(Source data)
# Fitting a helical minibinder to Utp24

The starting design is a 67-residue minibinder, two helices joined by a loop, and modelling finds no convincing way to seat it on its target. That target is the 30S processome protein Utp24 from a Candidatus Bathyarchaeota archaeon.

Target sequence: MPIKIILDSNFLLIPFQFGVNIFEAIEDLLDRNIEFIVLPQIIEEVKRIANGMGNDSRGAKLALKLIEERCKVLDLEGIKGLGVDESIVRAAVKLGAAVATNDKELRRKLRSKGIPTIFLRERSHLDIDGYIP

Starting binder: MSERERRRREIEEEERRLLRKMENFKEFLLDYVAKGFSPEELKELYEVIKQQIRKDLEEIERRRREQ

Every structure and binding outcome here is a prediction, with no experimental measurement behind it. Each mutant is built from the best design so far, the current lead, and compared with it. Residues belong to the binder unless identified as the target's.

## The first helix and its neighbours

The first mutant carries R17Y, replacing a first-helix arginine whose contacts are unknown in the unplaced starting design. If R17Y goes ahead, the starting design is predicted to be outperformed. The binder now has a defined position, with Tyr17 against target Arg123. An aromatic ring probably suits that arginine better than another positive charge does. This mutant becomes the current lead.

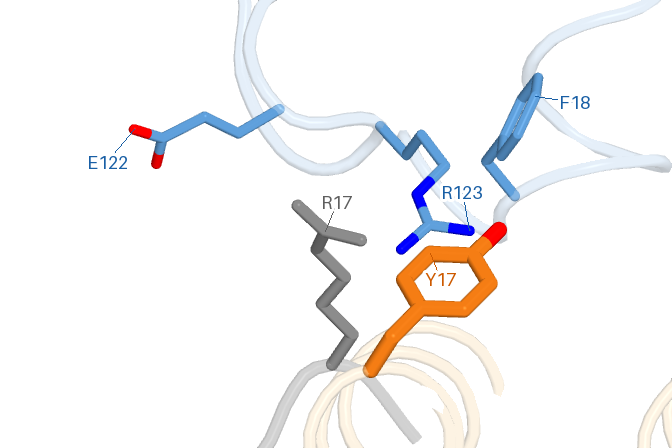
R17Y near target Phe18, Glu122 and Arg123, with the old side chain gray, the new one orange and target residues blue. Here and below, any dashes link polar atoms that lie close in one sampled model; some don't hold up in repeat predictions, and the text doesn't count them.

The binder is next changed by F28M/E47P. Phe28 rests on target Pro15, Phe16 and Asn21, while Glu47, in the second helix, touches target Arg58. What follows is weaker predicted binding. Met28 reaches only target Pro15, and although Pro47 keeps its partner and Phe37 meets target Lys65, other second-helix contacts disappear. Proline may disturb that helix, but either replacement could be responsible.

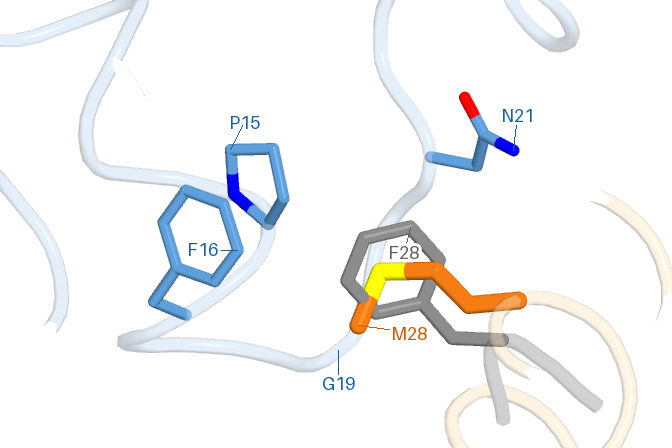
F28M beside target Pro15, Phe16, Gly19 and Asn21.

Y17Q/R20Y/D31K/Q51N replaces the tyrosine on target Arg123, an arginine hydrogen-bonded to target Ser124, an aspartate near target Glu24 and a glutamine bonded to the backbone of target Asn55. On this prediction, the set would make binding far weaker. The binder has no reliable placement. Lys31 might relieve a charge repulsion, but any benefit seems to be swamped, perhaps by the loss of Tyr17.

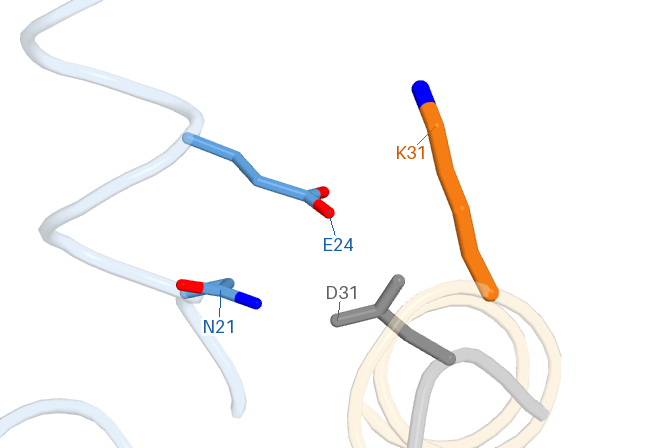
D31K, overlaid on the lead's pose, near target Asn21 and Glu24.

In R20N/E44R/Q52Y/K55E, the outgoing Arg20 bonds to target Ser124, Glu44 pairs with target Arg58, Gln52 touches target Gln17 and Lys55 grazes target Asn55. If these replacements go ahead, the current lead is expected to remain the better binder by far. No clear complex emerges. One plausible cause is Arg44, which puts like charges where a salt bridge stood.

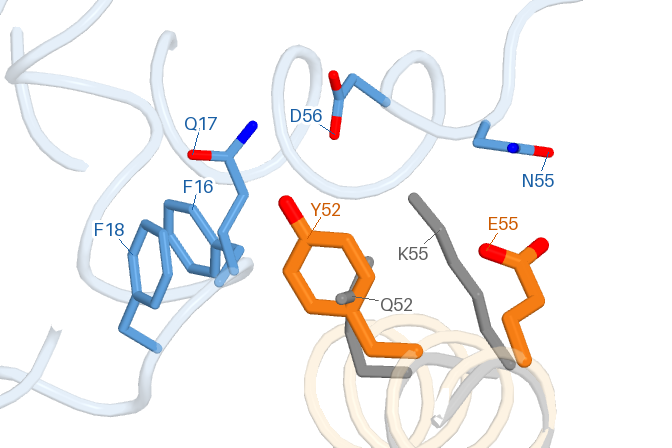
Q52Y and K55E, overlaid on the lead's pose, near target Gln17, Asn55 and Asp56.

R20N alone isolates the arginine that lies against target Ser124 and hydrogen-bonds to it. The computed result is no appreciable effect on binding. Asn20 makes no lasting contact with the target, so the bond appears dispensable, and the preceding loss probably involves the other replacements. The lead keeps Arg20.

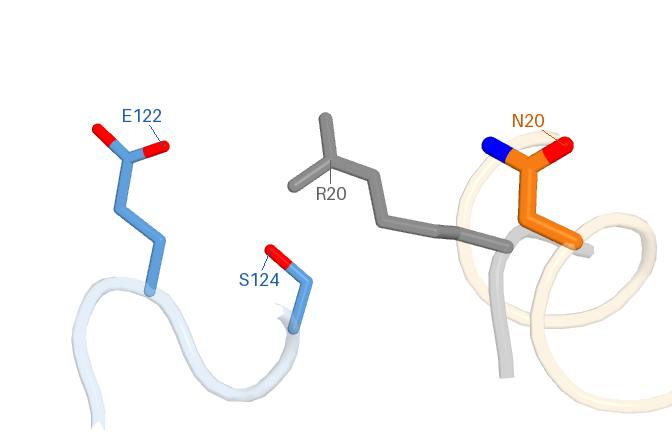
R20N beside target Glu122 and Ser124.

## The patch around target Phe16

### TASK DETAILS:
Considering each line of the records on its own, count those that contain "beside" and give only that number.

### OUTPUT OF THE TASK:
2